В час ночи распечатали новую колоду, и Нэш, воспользовавшись паузой, извинился и вышел в туалет. Он действительно намеревался сразу вернуться, однако, выйдя из ванной в полутемный коридор, вдруг невольно отметил, до чего приятно ходить. После стольких часов сидения ноги затекли, и Нэш решил, коли он уже все равно отошел от стола, немного размяться. Несмотря на усталость, он был счастлив, взволнован, и сейчас ему не хотелось идти назад. Натыкаясь на дверные косяки и на мебель, он на ощупь прошел через темные, неосвещенные комнаты, по которым перед обедом их вел Флауэр, и оказался в вестибюле. Наверху над лестницей горела одна лампа, и, взглянув на нее, Нэш неожиданно вспомнил про восточное крыло и мастерскую Стоуна. Он заколебался, не решаясь идти без спроса, но желание еще раз увидеть Город взяло верх. Плюнув на угрызения, он взялся за перила и широким шагом, перемахивая через ступеньку, отправился на второй этаж.
Он провел в мастерской почти час, рассматривая Город так, как не удалось в первый раз — без необходимости отдавать дань вежливости, без утомительных комментариев Флауэра. Теперь можно было спокойно погрузиться в детали, медленно переходить от одной части к другой, изучать миниатюрные здания, их изыски и цветовую гамму, разглядывать крохотные, в один дюйм, фигурки с на редкость живыми, иногда странными лицами. Теперь он разглядел мелочи, ускользнувшие от него в прошлый раз, отметив в них озорную фантазию: перед Дворцом правосудия собака задрала ногу на пожарный гидрант; в маршировавшей по улице колонне из двадцати мужчин и женщин все были в очках; в переулке грабитель в маске поскользнулся на банановой кожуре. Но забавные мелочи лишь усиливали зловещий характер других деталей, и вскоре Нэш обнаружил, что глаза будто сами собой все чаше обращаются к тюрьме.
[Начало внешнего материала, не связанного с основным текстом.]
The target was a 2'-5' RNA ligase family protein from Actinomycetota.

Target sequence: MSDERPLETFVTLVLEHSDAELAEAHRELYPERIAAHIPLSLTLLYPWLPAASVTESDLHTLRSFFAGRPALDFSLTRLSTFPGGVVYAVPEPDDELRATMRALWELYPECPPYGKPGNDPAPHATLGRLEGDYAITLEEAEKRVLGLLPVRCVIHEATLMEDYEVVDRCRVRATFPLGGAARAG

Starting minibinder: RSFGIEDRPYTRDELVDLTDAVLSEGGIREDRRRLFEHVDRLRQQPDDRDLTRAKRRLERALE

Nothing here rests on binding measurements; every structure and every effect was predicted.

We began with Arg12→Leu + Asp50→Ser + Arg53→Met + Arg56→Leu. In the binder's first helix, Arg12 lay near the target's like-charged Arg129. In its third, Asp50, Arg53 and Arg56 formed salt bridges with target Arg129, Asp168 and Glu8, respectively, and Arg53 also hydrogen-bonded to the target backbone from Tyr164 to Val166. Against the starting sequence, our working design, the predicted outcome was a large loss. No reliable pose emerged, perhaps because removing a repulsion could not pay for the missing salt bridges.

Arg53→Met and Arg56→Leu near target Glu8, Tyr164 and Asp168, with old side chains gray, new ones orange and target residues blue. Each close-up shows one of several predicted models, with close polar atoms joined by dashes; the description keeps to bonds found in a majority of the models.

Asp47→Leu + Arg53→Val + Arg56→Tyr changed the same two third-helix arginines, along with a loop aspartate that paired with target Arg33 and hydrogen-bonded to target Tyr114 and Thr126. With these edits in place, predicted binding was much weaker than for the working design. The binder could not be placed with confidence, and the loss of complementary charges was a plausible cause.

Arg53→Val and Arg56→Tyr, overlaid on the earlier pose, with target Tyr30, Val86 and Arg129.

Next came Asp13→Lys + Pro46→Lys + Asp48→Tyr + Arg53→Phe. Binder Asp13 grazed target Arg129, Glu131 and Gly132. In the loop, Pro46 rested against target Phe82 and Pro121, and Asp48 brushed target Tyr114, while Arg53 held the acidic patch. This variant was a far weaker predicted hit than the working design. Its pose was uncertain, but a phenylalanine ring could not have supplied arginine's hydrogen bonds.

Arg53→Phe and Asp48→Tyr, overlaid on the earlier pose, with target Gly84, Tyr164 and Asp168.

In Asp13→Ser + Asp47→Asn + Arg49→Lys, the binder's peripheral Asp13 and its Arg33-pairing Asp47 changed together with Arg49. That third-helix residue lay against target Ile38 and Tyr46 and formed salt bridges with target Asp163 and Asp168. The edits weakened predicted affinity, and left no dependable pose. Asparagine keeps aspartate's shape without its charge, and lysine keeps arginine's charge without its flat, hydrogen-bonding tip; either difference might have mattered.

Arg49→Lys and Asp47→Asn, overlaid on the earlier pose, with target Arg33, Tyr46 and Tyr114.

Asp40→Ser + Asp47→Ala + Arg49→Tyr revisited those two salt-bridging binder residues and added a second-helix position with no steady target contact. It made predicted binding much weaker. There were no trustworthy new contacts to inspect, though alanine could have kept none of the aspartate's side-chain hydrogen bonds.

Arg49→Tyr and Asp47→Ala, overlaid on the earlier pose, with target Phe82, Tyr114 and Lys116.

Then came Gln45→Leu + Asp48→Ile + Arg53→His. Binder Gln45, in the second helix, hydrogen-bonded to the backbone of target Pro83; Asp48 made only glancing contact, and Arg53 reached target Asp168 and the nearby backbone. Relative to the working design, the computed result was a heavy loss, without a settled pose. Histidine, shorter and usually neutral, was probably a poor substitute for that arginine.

На спортивной площадке возле тюрьмы играли в баскетбол, в углу несколько человек болтали, читали, и вдруг Нэш почти с ужасом заметил по другую сторону стены человечка с завязанными глазами, которого собирались расстреливать. Что это было, зачем? Что такого может сделать человек, за что бы приговорили к расстрелу? В этом Городе, на первый взгляд теплом, сентиментальном, на самом деле надо всем довлел страх, и среди бела дня по улицам текли его темные, невидимые потоки. Здесь неизбежность наказания будто висела в воздухе — словно Город был в состоянии постоянной войны с самим собой, стремясь одолеть врагов прежде, чем придет пророк, возвещая о явлении мстительного, кровожадного Бога.